[Source information]
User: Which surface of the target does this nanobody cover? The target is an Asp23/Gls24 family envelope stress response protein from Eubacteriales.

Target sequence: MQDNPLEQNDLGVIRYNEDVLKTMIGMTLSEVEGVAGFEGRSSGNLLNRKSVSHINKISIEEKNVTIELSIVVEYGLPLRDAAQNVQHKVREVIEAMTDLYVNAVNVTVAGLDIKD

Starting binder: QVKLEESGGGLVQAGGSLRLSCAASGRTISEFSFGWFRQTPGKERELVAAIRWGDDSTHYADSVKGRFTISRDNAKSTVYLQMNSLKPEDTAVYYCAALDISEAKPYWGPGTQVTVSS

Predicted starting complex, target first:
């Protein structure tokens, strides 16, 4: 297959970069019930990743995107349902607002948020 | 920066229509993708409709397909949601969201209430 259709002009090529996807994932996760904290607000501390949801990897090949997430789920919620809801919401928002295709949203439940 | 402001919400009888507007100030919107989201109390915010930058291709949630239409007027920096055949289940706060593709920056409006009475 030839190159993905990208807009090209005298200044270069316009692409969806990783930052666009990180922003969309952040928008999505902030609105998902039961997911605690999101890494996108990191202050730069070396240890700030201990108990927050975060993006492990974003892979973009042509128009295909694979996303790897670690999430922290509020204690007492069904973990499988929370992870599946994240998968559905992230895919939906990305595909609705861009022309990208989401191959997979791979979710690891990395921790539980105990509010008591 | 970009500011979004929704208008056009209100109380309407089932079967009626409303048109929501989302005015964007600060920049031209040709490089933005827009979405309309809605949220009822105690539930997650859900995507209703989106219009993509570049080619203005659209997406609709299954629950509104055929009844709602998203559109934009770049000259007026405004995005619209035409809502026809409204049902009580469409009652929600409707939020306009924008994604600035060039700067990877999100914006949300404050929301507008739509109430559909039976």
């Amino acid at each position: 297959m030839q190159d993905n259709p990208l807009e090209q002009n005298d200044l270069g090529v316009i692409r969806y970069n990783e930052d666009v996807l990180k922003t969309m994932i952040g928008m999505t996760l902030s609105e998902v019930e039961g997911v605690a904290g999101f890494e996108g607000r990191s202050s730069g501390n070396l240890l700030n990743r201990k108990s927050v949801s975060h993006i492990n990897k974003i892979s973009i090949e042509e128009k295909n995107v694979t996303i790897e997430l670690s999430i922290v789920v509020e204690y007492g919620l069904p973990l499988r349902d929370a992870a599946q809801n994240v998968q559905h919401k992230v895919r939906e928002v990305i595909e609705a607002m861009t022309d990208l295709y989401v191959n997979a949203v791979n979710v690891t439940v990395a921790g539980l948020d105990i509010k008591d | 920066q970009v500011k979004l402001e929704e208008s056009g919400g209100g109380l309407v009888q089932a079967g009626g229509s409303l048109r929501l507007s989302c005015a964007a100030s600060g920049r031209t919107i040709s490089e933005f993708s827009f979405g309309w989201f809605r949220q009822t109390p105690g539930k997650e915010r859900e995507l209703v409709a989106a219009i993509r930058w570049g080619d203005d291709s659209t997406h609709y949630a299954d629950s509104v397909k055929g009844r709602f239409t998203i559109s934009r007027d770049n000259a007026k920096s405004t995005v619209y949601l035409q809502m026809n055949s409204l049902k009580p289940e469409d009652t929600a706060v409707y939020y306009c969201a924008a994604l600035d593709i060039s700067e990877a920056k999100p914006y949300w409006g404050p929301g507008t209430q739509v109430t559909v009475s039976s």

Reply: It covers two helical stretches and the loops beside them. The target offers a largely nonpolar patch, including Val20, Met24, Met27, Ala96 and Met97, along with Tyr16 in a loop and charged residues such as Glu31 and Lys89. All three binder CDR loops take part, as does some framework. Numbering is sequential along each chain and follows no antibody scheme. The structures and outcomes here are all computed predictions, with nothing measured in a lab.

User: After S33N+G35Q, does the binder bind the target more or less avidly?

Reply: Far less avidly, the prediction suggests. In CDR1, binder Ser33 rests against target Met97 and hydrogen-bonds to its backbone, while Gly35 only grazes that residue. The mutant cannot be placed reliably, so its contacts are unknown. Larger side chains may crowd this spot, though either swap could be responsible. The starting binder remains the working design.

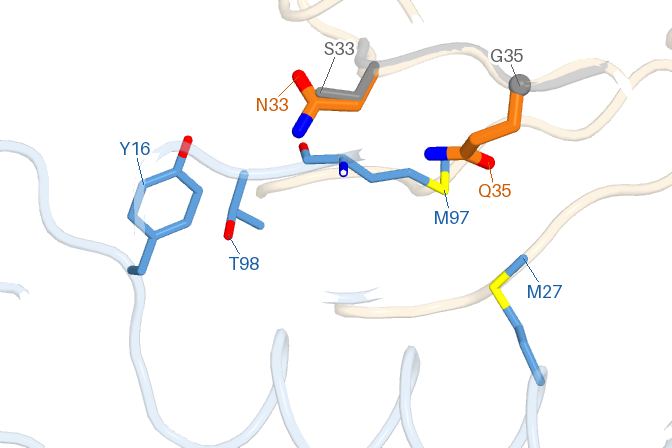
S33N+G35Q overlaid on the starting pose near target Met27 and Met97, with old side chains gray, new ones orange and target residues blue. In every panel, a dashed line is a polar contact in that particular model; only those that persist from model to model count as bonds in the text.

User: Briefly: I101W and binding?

[About this task] Find the line that contains "S33N+G35Q overlaid on". Repeat it and every line after it, exactly as written, up to and including the last line of the records above.

[Expected output]
S33N+G35Q overlaid on the starting pose near target Met27 and Met97, with old side chains gray, new ones orange and target residues blue. In every panel, a dashed line is a polar contact in that particular model; only those that persist from model to model count as bonds in the text.

User: Briefly: I101W and binding?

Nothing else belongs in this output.